El director de teatro, que ha muerto ahora, era sobrino de la ya en aquel tiempo desaparecida Anita Puig, esposa de Carlos Ruiz-Funes, a su vez hermano del biministro ´rojo´ con la República, Mariano Ruiz-Funes. No sé si por entonces Anita Puig se había convertido en fantasma. El pintor Muñoz Barberán creyó verla un día en las escaleras mecánicas de El Corte Inglés. «No puede ser, pero si está muerta», se repetía para creérselo. Quién sabe. La casa olía aún a ungüento para enfermos de las piernas, y me dio cosa desvalijarla. Otros ya habían robado los cuadros buenos y en las paredes vacías quedaban las huellas del tabaco fumado en cincuenta años. Era como aquella escena de Zorba, el griego, con las mujeres enlutadas llevándoselo todo y dejando la casa en la raspa, ante un cadáver caliente que aún no había acabado de dictar sus últimas disposiciones.

Muchas veces después lamenté no haber tenido un temperamento de banquero prejubilado, y haber sisado todo lo que hubiese pillado, en nombre de la alta cultura. Aquella era la mejor biblioteca de clásicos españoles que he visto jamás. Yo me creo que, cuando murió de repente su propietario y excepcional lector, mi tío abuelo Carlos, tanto el luego premio Nobel Camilo José Cela como el miembro de la ´generación del 27´ Jorge Guillén se echaron a llorar desconsoladamente en los butacones de aquella casa, según me contaba mi tía Carmen, no tanto por el muerto como por el destino de aquellos libros. «¡Que no se pierda la biblioteca!», escribió luego Guillén a la viuda Puig, con aquella su letra historiada y con cierto vuelo.
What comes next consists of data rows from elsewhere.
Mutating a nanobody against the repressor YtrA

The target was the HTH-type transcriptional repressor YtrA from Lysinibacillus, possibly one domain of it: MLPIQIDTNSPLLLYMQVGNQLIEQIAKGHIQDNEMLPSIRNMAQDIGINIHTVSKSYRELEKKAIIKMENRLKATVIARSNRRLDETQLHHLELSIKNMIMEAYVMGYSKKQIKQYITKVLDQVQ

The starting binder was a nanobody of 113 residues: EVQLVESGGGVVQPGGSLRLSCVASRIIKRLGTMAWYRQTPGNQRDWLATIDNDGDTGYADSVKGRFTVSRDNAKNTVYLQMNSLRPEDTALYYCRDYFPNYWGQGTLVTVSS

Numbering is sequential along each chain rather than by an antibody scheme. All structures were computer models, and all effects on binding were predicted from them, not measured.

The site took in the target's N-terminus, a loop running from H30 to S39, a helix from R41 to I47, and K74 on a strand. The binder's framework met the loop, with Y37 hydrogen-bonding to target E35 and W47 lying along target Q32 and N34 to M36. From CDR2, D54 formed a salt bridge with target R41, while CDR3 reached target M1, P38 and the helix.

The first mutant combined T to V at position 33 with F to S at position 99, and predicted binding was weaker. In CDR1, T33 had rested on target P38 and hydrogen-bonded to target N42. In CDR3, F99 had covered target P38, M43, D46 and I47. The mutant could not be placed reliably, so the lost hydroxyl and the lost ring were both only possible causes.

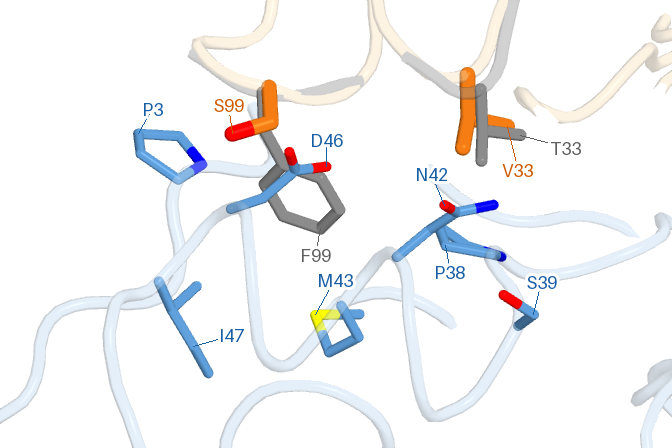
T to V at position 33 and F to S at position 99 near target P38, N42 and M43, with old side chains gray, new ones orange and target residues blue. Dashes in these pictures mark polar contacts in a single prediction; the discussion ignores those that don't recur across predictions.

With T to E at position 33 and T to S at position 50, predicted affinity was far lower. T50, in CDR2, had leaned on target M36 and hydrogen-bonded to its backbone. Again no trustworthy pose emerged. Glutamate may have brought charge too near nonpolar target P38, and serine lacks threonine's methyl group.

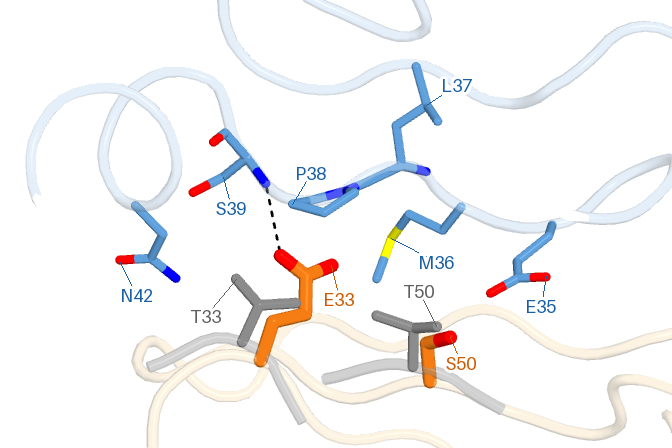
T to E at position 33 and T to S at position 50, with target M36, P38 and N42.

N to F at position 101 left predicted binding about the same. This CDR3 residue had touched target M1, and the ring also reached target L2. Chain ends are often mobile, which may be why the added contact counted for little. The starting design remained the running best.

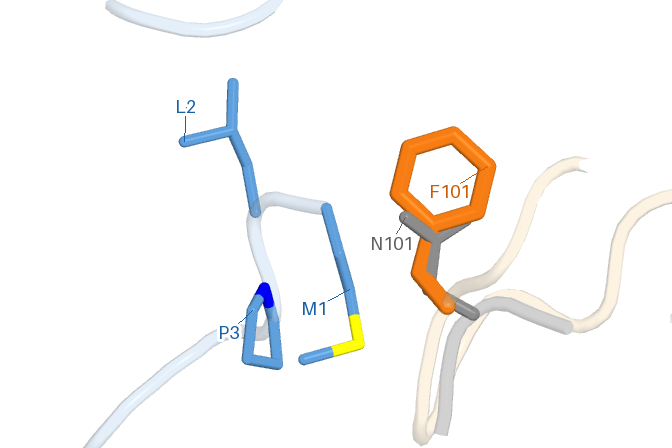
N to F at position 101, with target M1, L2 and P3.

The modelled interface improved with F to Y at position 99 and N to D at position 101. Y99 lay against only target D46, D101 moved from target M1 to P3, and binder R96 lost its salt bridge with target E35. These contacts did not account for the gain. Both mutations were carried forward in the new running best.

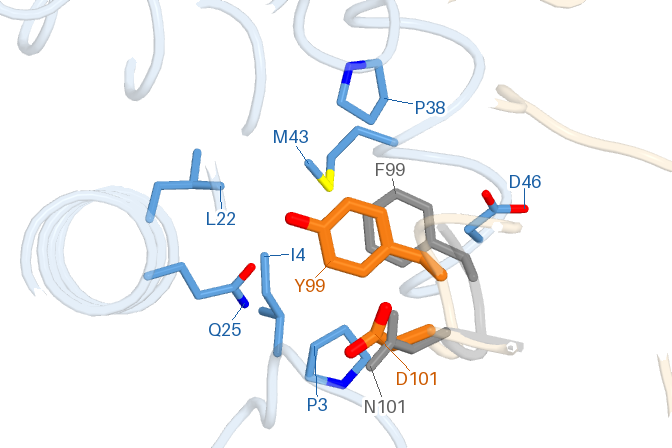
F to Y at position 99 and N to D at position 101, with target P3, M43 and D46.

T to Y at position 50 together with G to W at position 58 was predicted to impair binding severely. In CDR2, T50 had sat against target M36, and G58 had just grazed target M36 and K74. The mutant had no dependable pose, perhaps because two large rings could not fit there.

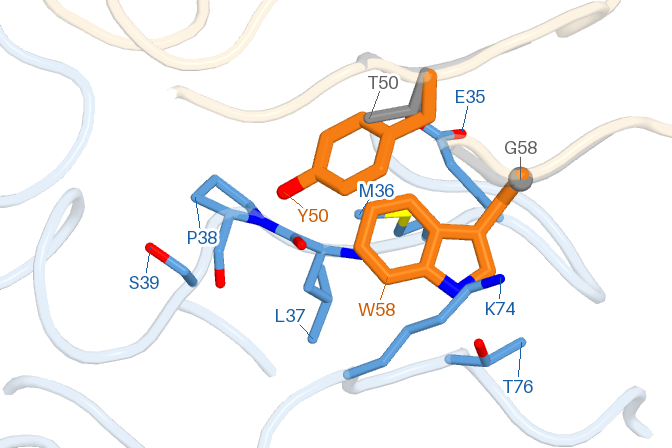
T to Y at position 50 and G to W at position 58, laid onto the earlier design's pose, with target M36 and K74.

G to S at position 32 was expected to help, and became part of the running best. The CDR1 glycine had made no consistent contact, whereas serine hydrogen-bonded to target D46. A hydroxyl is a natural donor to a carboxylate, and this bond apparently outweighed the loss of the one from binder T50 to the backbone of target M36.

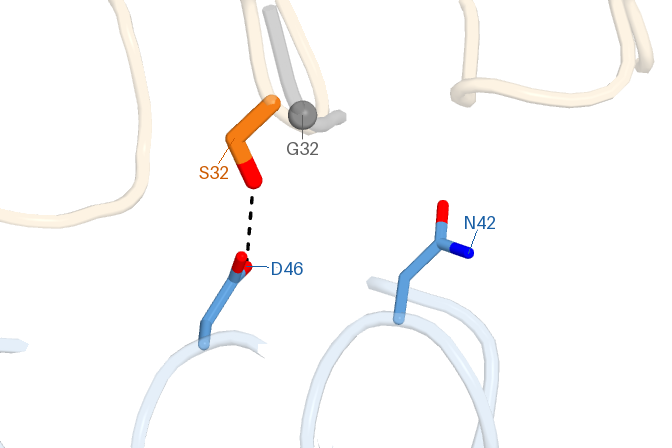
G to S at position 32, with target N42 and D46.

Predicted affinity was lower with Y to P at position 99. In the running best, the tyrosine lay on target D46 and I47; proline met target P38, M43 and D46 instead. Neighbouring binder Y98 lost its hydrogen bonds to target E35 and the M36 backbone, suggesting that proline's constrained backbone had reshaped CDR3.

Tras que se los enviaran a Gustavo Pérez Puig, nunca supe la suerte de aquellas toneladas de libros con valor incalculable, que no sé si sirvieron para pagar un tren de vida refinado. Alguien me contó que, curioseando por la Cuesta de Moyano madrileña, había hojeado muchos ejemplares de viejo en cuyas segundas páginas se leía una imprevista dedicatoria: «A Carlos Ruiz-Funes, con admiración, de su amigo...»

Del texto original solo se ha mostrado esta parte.